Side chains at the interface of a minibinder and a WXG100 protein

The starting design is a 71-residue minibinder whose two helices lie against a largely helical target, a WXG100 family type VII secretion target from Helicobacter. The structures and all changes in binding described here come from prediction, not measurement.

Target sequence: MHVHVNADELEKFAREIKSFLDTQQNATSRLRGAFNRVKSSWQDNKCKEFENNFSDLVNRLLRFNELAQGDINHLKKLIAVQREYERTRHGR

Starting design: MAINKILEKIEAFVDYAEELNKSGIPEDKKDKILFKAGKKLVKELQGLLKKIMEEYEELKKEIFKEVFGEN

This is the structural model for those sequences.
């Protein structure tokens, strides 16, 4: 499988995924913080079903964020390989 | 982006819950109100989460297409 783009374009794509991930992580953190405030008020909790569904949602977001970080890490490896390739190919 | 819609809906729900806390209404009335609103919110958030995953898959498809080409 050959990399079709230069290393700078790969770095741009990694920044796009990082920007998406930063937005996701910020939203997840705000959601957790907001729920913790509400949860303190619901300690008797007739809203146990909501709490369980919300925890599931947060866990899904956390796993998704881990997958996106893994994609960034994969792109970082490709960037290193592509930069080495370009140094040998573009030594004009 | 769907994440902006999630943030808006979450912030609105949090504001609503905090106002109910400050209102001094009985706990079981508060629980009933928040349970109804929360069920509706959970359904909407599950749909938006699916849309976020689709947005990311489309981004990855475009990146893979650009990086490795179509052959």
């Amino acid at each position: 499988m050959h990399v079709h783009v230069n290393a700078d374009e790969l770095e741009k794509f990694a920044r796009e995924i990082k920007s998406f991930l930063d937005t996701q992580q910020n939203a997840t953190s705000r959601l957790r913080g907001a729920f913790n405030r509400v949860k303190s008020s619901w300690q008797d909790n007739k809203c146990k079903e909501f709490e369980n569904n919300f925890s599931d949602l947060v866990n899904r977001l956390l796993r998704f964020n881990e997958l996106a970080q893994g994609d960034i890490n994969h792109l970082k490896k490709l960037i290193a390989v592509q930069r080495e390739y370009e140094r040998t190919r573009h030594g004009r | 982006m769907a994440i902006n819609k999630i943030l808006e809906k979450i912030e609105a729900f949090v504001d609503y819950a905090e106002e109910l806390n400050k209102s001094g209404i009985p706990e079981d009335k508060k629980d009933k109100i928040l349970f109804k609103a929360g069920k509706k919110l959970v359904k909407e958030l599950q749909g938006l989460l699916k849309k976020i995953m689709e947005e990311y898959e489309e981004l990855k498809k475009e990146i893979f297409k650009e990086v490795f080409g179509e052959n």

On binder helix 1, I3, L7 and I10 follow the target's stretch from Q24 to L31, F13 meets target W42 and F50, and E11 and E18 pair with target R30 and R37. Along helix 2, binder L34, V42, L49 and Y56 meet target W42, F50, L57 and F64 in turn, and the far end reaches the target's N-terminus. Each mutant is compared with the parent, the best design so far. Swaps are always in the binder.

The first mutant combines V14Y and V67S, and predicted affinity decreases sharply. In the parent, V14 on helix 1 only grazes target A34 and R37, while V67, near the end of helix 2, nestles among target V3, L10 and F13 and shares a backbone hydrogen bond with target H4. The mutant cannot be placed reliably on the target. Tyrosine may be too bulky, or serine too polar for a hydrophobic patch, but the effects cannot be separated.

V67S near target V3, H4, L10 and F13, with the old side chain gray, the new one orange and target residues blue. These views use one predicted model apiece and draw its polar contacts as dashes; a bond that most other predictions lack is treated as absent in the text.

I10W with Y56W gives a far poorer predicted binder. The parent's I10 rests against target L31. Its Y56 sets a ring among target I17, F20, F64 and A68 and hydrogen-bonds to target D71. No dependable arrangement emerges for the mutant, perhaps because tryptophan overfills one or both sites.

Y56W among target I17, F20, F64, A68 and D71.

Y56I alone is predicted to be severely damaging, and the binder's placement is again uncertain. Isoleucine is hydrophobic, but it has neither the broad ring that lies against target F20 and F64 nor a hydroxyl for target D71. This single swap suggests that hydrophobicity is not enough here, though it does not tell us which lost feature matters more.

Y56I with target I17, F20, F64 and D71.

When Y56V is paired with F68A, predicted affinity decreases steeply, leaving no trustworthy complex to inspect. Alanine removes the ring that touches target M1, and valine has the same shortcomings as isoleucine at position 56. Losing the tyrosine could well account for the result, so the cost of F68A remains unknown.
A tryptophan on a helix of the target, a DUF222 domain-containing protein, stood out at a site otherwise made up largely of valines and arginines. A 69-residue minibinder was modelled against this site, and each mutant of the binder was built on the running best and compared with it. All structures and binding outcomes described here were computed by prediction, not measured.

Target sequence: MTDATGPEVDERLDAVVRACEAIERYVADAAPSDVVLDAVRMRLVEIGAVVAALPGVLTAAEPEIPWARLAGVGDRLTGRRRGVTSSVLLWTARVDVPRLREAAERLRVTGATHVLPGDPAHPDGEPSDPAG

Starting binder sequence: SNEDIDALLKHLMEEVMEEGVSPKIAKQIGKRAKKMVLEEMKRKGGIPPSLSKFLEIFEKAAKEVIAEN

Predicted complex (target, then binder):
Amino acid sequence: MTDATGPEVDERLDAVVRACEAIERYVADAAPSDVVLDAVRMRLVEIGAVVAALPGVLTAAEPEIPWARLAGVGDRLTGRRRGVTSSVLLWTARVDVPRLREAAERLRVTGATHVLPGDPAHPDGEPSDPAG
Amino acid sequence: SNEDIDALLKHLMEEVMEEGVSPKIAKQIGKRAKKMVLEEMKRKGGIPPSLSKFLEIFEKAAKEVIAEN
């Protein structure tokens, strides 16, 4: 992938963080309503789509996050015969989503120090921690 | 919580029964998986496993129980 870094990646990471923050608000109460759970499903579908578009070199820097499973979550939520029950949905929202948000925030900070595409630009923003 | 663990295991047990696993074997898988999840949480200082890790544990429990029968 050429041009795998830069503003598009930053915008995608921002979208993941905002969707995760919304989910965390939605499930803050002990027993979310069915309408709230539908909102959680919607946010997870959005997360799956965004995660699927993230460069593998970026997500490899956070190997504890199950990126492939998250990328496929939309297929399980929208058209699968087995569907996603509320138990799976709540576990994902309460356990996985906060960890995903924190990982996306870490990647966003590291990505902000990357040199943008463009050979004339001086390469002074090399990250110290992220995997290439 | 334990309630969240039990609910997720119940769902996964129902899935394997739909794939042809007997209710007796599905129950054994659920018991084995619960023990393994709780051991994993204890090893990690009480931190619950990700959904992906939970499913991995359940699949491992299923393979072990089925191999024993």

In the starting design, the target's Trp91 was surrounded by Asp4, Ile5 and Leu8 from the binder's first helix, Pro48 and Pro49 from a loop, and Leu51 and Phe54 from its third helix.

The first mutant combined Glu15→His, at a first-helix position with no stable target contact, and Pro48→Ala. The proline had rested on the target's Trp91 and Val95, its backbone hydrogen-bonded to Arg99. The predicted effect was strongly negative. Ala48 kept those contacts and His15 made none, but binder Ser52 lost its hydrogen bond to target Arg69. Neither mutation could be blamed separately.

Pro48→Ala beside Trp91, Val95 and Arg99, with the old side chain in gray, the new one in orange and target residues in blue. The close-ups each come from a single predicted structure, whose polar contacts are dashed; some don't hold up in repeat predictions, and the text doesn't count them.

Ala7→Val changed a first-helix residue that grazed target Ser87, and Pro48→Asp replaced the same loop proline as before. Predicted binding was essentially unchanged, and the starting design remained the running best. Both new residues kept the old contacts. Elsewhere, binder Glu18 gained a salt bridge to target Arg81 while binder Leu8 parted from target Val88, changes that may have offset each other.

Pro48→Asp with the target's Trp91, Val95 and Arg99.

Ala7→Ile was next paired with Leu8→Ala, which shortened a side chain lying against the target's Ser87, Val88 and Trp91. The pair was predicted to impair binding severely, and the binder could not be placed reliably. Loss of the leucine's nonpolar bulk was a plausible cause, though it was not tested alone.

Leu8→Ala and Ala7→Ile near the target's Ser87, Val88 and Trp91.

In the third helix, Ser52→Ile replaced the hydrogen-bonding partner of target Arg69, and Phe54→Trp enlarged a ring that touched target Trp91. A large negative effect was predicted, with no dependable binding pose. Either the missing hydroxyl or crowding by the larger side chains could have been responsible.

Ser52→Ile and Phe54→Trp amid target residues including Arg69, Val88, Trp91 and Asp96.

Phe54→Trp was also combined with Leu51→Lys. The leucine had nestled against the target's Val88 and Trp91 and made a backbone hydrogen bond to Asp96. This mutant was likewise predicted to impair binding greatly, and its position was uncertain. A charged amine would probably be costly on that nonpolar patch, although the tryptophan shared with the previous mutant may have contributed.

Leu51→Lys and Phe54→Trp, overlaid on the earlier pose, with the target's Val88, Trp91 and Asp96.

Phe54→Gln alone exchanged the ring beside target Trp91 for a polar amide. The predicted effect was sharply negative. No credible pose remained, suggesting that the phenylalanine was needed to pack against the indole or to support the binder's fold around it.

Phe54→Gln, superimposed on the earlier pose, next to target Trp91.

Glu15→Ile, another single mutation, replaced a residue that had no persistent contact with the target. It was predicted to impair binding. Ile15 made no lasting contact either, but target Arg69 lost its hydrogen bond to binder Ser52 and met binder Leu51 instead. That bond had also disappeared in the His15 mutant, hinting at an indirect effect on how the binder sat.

++++++++

_Work required_: Using the records above, copy each line that contains "kept".

_Response to the exercise_:
The first mutant combined Glu15→His, at a first-helix position with no stable target contact, and Pro48→Ala. The proline had rested on the target's Trp91 and Val95, its backbone hydrogen-bonded to Arg99. The predicted effect was strongly negative. Ala48 kept those contacts and His15 made none, but binder Ser52 lost its hydrogen bond to target Arg69. Neither mutation could be blamed separately.
Ala7→Val changed a first-helix residue that grazed target Ser87, and Pro48→Asp replaced the same loop proline as before. Predicted binding was essentially unchanged, and the starting design remained the running best. Both new residues kept the old contacts. Elsewhere, binder Glu18 gained a salt bridge to target Arg81 while binder Leu8 parted from target Val88, changes that may have offset each other.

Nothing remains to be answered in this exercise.